**WORK REQUIRED**. Transcribe the data exactly, stopping after the "The two are" line.

>>>

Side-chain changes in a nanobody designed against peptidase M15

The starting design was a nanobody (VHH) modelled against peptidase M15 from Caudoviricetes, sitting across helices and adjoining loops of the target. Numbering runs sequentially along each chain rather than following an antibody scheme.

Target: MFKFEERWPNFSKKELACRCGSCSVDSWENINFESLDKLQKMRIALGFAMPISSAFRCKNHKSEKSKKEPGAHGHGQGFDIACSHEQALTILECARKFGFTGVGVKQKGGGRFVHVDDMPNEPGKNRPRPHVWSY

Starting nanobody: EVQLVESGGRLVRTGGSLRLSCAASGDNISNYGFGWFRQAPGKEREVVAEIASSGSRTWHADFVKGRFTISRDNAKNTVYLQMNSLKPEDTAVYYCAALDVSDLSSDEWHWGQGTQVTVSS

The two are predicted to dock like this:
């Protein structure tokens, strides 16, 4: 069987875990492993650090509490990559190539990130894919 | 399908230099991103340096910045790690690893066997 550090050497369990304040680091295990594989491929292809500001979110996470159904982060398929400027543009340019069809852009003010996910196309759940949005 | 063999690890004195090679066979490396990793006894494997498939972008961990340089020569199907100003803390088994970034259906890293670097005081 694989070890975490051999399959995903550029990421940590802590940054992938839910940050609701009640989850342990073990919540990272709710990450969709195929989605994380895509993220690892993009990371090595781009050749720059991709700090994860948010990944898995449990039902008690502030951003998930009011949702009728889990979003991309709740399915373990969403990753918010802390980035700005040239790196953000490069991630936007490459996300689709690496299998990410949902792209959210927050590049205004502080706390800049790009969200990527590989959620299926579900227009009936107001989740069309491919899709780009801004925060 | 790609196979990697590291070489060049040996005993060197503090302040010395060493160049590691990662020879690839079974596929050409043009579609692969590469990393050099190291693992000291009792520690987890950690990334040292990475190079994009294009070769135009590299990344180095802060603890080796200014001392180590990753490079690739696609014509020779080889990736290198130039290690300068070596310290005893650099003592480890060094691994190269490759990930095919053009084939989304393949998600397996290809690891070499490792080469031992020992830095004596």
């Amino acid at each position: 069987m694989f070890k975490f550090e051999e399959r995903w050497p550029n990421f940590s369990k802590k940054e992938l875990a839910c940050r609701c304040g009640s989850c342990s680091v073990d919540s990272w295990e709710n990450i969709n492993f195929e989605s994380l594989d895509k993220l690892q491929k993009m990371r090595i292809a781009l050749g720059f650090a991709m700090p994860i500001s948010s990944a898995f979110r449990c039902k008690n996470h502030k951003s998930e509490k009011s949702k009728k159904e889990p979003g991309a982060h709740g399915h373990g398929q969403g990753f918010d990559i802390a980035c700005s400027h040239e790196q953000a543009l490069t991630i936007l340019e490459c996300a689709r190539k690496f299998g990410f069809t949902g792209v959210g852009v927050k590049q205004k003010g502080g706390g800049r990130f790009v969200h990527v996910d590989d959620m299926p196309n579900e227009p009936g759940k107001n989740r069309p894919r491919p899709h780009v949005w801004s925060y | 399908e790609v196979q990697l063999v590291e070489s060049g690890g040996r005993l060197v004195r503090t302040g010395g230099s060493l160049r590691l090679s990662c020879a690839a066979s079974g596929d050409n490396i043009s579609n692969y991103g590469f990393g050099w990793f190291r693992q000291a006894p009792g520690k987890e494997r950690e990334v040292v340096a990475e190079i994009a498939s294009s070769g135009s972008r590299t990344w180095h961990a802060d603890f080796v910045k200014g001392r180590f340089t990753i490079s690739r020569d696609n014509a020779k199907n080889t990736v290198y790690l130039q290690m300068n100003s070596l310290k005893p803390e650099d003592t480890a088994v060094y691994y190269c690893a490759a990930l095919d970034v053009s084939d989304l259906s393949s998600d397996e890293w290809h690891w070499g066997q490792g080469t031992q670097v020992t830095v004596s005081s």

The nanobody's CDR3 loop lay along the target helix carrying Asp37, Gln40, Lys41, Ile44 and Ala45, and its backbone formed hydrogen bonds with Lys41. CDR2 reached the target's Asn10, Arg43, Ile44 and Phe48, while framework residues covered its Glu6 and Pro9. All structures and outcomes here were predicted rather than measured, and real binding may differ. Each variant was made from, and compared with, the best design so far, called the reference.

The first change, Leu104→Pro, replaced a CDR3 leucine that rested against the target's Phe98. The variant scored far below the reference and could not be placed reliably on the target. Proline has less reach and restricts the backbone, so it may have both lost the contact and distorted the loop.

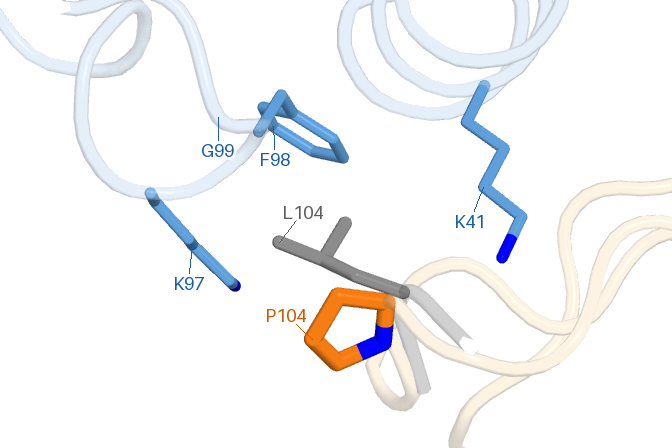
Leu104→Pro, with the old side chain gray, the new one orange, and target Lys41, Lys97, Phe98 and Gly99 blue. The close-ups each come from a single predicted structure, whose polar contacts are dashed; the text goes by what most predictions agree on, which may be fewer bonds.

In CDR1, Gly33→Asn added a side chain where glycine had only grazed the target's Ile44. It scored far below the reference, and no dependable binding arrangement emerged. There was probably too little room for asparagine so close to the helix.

<<<

**WRITTEN ANSWER**.
Side-chain changes in a nanobody designed against peptidase M15

The starting design was a nanobody (VHH) modelled against peptidase M15 from Caudoviricetes, sitting across helices and adjoining loops of the target. Numbering runs sequentially along each chain rather than following an antibody scheme.

Target: MFKFEERWPNFSKKELACRCGSCSVDSWENINFESLDKLQKMRIALGFAMPISSAFRCKNHKSEKSKKEPGAHGHGQGFDIACSHEQALTILECARKFGFTGVGVKQKGGGRFVHVDDMPNEPGKNRPRPHVWSY

Starting nanobody: EVQLVESGGRLVRTGGSLRLSCAASGDNISNYGFGWFRQAPGKEREVVAEIASSGSRTWHADFVKGRFTISRDNAKNTVYLQMNSLKPEDTAVYYCAALDVSDLSSDEWHWGQGTQVTVSS

The two are predicted to dock like this:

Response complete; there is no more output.